Local: Three diagnostic methods
Local: Four treatment methods
vol.4
Trees between reality and imagination
"The Thirteenth Karmapa", 18th century, Rubin Museum of Art, New York
Local: Peach tree and magpie
The peach tree symbolizes the Dharma lineage.
Local: The magpie offering practice commonly used by the Gelug tradition.
In the art theory of Buddhism, the presence of trees not only adds specific religious interpretations to the images but also creates a certain special "beauty of trees" in themselves. Trees can be used to metaphorically represent the bodies of Buddhas and Bodhisattvas: soft and delicate trees symbolize female deities, while tall and sturdy trees represent spiritual masters. In Denzang Pencuo's "The Mirror of Colored Painting Techniques," it is mentioned that "trees have various colors, can represent various forms, and can manifest various emotions." Traditional Tibetan painting schools all include the depiction of trees as a basic skill to varying degrees, and good artwork can often reveal the artist's personality and passion through trees, grass, and stones. Among the various painting schools in Tibetan areas, the Karma Gadri painting school's depiction of trees can be considered exceptional.
"The Three Great Achievers", 19th century, Rubin Museum of Art, New York
Most of the artists of the Karma Kagyu painting school belong to the Gelug tradition, and the emphasis on depicting great achievements in the Gelug tradition, which has its origins in the history of the sect. Limited textual records provide artists with room to imagine, bringing achievements from South Asia to the mountains and forests of Kham.
Local: Trees beside the cliff
"The Three Great Achievers", 19th century, The Rubin Museum of Art, New York
Local: Trees next to the cliff
"Three Great Achievers," 19th century, New York Ruben Museum
Local: Trees next to the cliffs
The three above-mentioned works belong to the later period of the Karma Gadri painting school. Although they are from the same school, they have different styles and themes despite their similar compositions. As the polymath Sidu Qoigijonae (1699-1774) once said, "One can take the beauty of trees from the sacred realm of India, the land of Han, and what one sees in Tibet, and paint them in one's own way." Some researchers unfairly attribute the natural landscapes in the Karma Gadri painting school entirely to their imitation of East Asian aesthetics, which is a biased view.

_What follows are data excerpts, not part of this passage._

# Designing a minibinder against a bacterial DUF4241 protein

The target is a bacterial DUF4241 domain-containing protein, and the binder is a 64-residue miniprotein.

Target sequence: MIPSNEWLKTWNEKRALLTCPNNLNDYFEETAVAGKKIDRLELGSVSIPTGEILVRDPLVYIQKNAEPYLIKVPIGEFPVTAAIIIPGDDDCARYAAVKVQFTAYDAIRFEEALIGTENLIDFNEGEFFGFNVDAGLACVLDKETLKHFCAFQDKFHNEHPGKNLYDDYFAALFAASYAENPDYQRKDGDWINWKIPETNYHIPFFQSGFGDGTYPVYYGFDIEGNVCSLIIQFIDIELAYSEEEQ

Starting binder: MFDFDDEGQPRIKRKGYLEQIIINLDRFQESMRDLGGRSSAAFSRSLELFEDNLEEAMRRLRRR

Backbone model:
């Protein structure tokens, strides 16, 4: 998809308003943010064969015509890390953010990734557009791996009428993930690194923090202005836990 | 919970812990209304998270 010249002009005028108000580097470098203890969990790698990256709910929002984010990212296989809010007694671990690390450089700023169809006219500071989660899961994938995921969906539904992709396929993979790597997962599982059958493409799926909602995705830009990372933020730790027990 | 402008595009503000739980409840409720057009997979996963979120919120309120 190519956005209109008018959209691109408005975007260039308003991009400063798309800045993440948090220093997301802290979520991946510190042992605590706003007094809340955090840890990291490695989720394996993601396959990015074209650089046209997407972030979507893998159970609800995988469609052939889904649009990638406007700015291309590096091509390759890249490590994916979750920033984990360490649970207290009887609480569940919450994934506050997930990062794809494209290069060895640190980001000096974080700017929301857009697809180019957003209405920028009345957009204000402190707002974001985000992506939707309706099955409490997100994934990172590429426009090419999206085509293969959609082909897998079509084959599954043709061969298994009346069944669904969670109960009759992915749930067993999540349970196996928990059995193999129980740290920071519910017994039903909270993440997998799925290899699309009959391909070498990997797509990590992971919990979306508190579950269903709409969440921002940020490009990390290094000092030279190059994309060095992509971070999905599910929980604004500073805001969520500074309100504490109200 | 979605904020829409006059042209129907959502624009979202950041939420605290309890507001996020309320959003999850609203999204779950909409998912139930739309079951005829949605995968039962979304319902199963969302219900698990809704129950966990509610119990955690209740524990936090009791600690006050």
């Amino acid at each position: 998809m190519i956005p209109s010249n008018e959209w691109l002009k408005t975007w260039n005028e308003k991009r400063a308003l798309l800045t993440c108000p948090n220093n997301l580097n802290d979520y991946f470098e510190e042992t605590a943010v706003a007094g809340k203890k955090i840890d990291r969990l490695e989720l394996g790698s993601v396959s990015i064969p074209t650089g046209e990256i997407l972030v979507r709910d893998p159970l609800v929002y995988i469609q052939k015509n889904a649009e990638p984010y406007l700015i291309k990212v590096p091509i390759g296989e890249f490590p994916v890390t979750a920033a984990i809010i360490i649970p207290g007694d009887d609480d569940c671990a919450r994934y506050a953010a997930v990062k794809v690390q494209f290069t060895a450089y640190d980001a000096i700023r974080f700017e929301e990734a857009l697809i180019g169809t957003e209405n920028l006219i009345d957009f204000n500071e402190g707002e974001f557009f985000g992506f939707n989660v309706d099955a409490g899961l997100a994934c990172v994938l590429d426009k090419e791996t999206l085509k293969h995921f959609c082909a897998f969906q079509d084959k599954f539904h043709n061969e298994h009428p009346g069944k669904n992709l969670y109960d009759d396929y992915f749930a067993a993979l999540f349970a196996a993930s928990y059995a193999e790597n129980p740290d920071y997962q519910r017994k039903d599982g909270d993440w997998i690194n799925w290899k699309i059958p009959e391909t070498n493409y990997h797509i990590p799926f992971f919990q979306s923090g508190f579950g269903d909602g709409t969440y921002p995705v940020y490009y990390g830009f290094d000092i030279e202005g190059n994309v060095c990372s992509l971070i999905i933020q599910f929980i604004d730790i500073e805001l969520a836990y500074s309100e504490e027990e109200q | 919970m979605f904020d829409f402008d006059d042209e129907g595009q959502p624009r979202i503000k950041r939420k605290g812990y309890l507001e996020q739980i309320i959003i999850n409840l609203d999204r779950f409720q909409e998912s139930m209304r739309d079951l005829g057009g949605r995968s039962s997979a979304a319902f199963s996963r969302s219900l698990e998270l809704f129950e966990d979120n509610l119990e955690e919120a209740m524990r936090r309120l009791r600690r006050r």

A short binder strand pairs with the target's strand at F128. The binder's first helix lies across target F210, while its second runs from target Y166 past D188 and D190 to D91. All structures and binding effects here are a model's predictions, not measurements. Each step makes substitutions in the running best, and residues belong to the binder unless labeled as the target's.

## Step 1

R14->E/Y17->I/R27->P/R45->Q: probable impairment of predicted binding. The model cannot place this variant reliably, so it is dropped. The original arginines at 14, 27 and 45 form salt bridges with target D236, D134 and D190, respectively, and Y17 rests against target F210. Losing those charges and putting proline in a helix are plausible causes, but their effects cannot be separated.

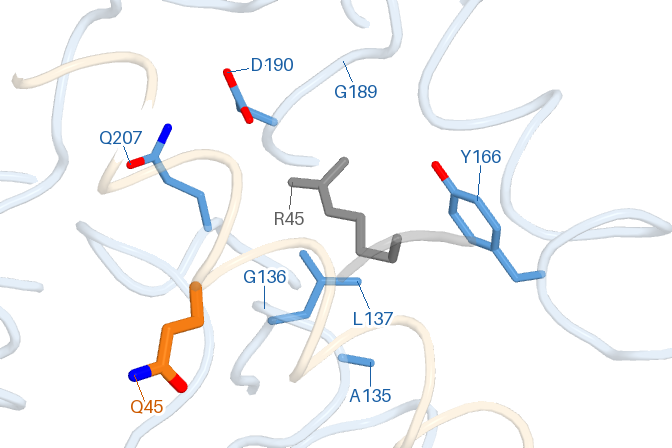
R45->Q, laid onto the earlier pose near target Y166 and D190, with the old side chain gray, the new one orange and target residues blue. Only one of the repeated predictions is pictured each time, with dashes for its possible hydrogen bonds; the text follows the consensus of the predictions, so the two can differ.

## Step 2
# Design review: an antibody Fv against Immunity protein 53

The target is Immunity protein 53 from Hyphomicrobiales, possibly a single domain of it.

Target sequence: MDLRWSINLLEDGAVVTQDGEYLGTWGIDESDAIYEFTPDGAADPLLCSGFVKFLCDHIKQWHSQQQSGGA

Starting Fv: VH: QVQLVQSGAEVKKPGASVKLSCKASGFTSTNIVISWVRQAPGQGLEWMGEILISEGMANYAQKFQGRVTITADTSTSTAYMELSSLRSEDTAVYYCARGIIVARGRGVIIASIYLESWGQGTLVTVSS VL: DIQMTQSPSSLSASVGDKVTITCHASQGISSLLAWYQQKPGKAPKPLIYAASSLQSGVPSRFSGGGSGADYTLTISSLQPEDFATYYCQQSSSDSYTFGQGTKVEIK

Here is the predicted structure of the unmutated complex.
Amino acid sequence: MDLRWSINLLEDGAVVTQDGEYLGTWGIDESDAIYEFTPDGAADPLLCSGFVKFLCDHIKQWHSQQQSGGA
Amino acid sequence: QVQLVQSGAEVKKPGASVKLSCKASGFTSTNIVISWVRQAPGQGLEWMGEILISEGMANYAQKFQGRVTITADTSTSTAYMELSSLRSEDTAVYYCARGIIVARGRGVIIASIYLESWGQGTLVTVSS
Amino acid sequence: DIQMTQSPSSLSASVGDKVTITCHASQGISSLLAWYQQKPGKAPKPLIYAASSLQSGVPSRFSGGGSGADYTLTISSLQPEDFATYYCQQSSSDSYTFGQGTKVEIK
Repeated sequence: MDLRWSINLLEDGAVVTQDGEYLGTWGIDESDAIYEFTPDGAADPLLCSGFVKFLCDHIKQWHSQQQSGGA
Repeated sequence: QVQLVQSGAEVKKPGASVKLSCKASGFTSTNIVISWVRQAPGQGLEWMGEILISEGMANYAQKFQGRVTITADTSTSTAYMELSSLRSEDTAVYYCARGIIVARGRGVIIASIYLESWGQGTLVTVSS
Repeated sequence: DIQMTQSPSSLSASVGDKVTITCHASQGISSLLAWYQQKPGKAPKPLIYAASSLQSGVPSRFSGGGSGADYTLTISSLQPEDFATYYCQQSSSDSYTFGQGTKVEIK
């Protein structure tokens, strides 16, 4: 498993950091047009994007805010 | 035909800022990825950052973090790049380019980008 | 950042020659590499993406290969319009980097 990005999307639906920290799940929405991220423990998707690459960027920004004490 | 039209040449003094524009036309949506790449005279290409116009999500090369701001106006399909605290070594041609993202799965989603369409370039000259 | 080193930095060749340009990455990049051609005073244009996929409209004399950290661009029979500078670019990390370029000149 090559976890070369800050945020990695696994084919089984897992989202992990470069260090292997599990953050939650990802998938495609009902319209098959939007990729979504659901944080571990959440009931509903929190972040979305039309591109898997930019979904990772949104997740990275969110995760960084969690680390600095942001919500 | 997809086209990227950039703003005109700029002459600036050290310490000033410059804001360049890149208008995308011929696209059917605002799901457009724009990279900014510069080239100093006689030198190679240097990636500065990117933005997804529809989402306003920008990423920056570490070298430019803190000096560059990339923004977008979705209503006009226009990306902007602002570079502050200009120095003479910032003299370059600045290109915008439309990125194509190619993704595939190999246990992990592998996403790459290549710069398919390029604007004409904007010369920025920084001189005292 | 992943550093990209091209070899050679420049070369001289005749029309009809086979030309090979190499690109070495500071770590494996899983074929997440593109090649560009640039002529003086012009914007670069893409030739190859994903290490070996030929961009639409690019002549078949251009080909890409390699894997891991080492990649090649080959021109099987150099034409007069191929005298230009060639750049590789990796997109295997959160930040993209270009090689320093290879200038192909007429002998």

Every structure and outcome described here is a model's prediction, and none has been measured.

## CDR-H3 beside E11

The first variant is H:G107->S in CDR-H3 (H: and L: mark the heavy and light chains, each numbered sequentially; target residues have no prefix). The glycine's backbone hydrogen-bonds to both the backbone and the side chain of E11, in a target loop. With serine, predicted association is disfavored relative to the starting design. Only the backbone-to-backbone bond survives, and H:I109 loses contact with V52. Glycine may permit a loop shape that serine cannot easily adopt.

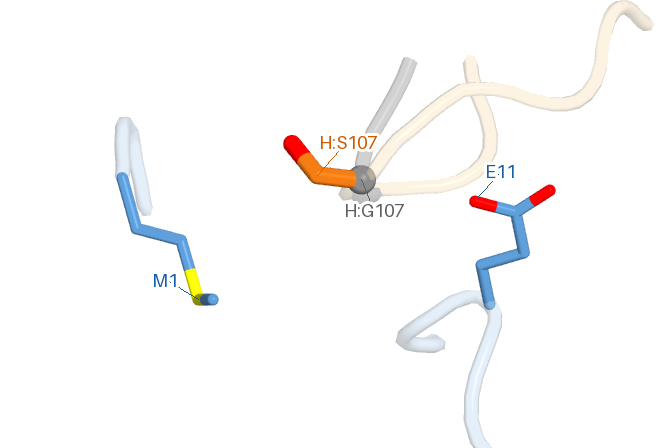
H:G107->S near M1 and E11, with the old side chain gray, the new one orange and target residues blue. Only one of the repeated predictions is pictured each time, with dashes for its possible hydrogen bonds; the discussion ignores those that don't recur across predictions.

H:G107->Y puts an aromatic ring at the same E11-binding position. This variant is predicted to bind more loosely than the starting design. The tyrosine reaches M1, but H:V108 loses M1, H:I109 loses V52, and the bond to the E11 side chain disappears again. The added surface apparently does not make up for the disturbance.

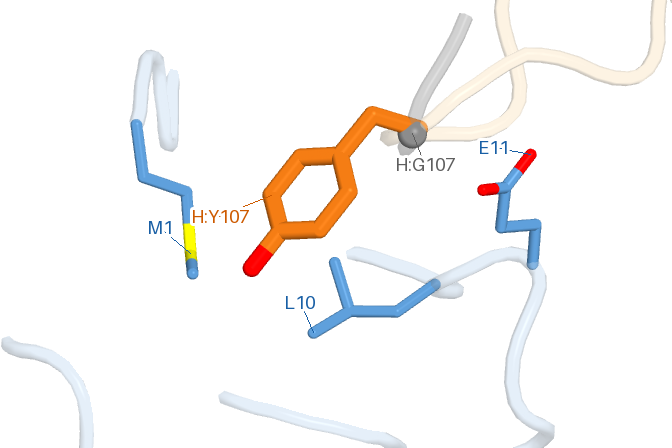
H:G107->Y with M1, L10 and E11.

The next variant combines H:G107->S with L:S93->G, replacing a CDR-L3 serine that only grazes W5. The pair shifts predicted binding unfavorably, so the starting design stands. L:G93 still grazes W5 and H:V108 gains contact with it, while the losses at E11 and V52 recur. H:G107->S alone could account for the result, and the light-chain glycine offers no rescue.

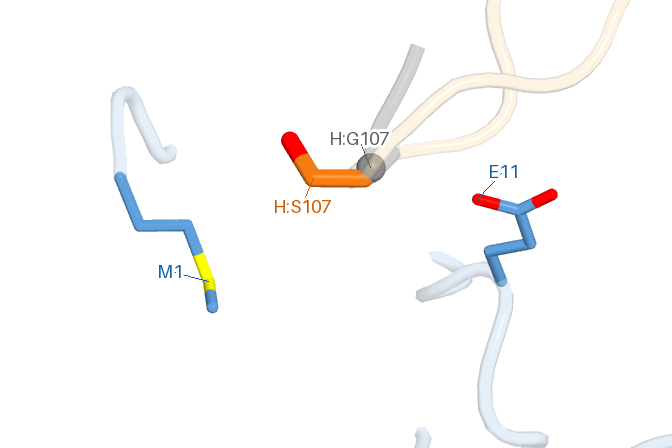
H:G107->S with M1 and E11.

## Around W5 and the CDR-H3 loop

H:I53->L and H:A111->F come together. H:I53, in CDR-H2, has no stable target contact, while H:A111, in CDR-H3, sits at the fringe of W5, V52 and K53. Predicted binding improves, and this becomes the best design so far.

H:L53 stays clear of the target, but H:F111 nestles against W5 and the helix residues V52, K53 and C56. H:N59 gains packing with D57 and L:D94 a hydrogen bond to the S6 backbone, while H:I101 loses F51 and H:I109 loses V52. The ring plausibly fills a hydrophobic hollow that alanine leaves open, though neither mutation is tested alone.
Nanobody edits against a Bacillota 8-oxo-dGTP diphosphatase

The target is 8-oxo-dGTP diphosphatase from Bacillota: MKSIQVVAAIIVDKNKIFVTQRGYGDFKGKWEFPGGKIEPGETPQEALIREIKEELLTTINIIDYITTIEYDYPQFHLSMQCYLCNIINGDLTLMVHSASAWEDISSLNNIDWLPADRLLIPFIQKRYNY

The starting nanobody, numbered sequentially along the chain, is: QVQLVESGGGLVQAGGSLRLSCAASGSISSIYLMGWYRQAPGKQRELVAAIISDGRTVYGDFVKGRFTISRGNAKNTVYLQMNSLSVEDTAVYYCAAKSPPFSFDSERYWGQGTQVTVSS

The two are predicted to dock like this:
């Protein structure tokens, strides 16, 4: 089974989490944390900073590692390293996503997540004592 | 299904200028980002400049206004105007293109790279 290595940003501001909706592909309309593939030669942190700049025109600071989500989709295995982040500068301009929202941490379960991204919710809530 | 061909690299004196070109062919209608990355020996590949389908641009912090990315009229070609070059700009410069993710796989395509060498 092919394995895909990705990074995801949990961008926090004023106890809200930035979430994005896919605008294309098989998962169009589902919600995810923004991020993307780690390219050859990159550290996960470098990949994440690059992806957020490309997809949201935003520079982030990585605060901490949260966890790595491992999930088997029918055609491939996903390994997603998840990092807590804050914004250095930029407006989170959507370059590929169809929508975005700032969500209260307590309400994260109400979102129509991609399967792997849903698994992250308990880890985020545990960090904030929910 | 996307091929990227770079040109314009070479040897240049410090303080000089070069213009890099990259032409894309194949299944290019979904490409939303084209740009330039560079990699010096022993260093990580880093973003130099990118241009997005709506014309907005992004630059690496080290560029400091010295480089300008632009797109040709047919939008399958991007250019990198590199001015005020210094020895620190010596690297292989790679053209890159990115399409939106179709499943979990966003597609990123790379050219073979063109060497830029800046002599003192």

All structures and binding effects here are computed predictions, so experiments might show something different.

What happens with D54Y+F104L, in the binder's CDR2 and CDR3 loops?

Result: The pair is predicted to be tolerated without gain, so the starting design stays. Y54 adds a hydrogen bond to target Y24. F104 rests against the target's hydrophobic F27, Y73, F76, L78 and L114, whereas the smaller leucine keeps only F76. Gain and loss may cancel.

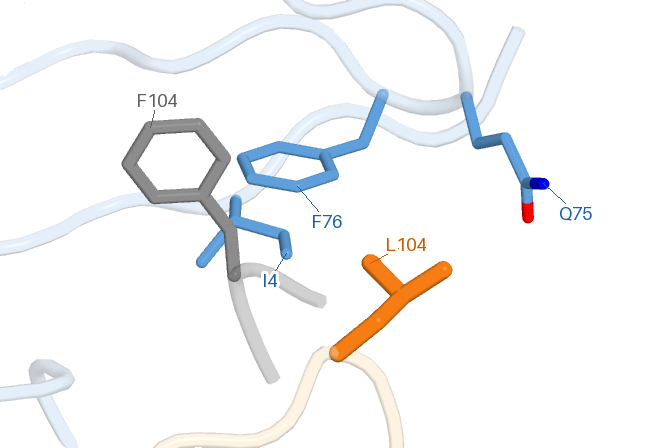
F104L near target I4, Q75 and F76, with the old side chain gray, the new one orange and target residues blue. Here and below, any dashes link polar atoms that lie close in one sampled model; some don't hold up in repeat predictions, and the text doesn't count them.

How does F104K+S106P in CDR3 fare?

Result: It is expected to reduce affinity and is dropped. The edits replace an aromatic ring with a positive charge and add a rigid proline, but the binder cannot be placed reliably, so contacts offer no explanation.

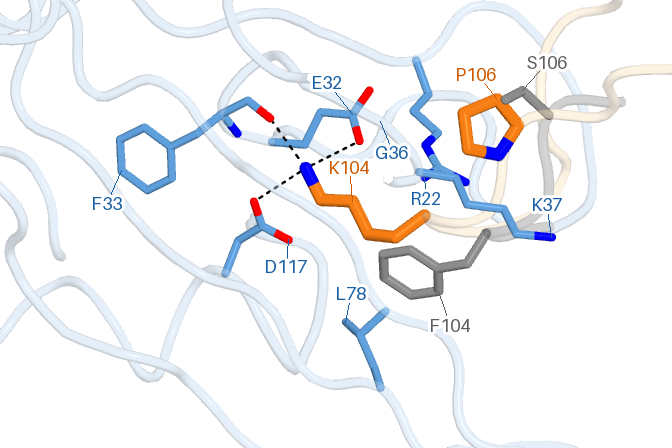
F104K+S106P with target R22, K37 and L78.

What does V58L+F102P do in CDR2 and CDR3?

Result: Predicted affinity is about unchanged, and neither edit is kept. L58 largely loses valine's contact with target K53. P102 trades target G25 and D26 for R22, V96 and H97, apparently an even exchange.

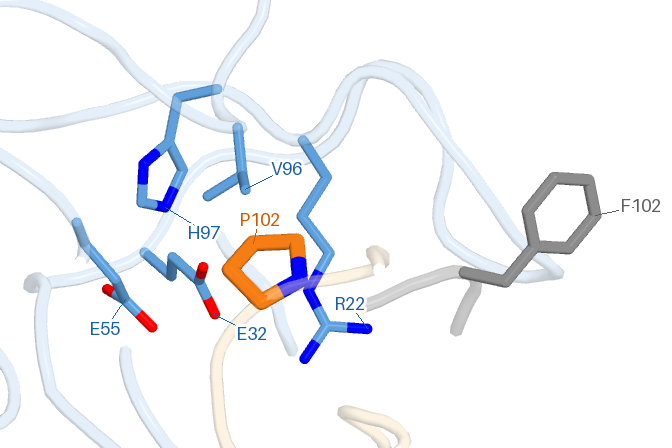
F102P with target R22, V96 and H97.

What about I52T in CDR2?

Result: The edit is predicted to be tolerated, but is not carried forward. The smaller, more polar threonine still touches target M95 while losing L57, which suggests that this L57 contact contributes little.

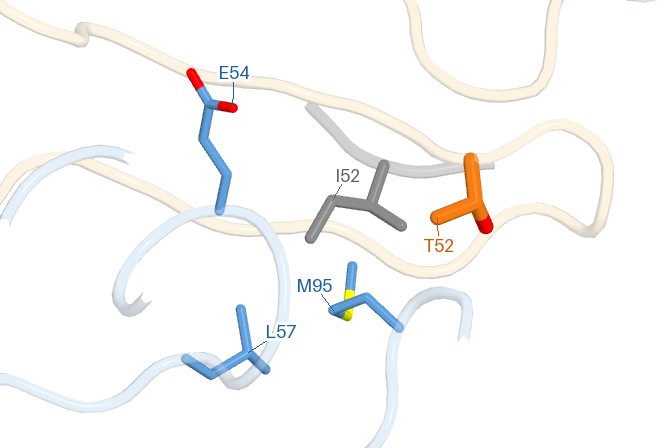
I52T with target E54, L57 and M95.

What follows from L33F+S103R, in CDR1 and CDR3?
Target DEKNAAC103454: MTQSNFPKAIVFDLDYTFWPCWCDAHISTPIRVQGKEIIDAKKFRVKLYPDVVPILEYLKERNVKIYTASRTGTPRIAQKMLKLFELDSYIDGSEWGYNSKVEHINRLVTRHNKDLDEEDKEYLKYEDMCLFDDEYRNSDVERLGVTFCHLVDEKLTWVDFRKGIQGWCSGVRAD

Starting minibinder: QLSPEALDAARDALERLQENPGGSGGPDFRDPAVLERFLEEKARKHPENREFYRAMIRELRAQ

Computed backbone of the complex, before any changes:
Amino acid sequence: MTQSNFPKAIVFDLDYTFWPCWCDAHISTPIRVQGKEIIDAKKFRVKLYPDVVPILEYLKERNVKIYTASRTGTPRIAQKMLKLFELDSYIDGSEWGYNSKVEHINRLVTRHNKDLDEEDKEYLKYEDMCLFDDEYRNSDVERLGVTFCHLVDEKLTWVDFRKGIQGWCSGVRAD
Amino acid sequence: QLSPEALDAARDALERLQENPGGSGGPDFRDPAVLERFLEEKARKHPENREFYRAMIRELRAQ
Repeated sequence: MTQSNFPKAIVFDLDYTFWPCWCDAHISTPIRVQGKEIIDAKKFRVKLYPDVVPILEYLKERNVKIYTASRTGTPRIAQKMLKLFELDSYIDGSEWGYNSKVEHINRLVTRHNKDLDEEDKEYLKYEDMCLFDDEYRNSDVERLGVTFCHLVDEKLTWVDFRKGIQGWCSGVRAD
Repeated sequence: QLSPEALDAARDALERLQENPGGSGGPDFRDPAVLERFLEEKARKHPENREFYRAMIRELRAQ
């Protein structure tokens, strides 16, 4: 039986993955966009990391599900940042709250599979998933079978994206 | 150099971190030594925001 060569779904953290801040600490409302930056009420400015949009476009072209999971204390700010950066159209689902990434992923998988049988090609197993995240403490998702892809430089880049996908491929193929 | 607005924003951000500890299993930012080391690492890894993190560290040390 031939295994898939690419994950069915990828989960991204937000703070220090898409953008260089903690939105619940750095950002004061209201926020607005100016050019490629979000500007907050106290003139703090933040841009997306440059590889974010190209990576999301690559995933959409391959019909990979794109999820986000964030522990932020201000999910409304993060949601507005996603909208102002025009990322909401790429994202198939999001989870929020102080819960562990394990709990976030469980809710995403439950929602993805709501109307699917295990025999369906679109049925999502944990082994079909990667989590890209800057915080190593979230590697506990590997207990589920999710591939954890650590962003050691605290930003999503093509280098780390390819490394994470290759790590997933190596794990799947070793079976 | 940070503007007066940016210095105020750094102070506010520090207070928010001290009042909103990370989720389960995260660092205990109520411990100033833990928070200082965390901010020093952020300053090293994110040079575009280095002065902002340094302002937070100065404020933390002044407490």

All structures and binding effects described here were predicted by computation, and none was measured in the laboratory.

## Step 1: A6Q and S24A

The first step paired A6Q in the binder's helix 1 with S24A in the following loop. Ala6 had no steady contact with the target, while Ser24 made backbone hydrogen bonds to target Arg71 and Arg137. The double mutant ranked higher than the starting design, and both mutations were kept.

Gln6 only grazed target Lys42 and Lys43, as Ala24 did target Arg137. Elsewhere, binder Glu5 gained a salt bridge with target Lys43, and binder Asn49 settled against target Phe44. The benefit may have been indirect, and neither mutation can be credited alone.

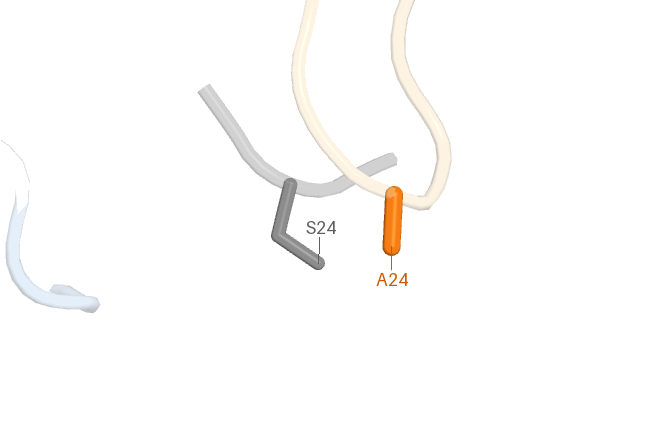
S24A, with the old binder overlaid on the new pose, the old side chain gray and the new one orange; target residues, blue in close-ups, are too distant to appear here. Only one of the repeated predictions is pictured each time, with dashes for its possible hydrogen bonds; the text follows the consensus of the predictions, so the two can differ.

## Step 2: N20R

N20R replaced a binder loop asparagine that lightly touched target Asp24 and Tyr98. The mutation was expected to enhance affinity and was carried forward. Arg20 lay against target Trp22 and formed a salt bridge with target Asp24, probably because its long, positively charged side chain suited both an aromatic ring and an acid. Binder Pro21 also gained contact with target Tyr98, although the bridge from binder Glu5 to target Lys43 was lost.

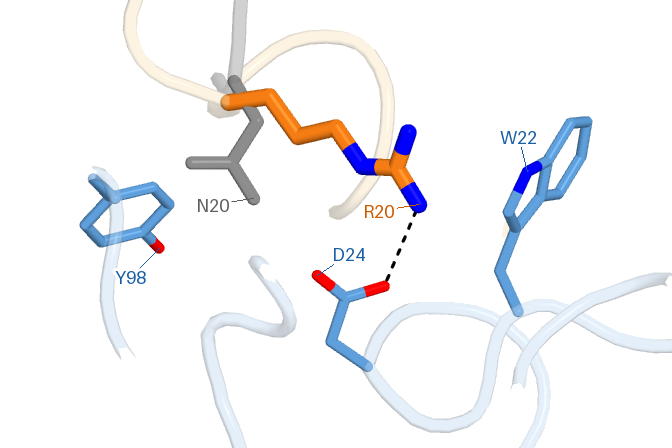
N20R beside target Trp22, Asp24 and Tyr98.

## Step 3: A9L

"Sujata Thera," 18th century, Rubin Museum of Art, New York
Thought to possibly be a self-portrait of Siddhartha Renboche
As artists living in a place, they often immerse themselves in their surroundings (Tibetan painters are often asked to observe every detail around them). Without seeing the extraordinary beauty of Tibet, how can one know that Tibetan artists have already positioned themselves as observers of a pure land, while the paradise that ordinary people yearn for is actually found in the trees and stones around them. The scenery doesn't speak, the painters do.
"Rongzompa", 17th century, Rubin Museum of Art, New York
Local: Pear tree and pear blossom
Partial: Peach tree coexisting with pear tree
The beauty of a momentary glance at a tree is indescribable.